> [Problem description]:
Check every line of the entries below for the word "lysine", and copy the ones that have it.

*** Opening of Supplied records ***

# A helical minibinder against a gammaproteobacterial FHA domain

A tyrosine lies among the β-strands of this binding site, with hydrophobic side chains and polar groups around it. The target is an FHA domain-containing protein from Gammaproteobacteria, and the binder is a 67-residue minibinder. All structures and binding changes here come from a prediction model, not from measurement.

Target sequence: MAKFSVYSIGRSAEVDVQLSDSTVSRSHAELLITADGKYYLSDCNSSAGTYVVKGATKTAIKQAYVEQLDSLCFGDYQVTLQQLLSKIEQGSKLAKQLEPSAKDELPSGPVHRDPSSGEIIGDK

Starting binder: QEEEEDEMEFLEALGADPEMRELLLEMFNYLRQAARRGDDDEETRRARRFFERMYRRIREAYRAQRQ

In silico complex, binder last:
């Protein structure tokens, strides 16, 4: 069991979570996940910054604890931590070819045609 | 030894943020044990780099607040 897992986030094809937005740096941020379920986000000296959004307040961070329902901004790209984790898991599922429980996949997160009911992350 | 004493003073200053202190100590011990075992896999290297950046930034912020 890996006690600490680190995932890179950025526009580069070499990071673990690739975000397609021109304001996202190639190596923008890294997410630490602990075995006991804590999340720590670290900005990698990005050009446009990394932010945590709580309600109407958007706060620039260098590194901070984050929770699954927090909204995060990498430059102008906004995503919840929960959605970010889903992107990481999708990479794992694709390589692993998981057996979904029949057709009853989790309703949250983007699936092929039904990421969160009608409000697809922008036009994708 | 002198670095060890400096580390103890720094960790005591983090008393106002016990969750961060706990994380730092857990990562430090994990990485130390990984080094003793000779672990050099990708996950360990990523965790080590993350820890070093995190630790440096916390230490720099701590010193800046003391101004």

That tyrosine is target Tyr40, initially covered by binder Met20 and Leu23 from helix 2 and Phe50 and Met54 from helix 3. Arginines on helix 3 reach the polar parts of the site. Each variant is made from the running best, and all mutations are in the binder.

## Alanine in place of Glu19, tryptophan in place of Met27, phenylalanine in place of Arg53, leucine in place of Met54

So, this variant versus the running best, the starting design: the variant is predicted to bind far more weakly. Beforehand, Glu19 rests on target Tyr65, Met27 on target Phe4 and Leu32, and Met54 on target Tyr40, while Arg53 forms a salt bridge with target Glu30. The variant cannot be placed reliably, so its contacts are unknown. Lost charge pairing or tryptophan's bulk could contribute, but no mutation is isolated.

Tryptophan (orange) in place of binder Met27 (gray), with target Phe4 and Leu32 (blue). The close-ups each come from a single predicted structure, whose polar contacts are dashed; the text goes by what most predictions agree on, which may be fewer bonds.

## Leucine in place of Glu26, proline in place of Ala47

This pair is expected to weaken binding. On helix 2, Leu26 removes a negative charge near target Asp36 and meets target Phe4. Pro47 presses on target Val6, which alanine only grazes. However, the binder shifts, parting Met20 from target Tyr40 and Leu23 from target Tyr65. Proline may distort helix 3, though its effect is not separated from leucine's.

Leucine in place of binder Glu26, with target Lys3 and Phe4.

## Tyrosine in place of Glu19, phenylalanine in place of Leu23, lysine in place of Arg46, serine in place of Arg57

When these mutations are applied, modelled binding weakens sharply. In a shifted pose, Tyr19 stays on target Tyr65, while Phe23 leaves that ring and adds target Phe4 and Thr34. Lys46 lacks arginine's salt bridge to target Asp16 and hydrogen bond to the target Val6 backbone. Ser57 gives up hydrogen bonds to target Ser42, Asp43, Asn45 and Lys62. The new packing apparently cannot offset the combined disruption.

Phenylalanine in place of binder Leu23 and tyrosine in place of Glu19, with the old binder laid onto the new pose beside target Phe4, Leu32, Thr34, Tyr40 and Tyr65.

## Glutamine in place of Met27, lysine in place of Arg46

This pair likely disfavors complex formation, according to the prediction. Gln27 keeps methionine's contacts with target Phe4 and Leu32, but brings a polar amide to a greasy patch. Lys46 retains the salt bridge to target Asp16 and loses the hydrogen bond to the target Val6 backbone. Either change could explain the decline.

*** Close of Supplied records ***

> [Response area]:
## Tyrosine in place of Glu19, phenylalanine in place of Leu23, lysine in place of Arg46, serine in place of Arg57
## Glutamine in place of Met27, lysine in place of Arg46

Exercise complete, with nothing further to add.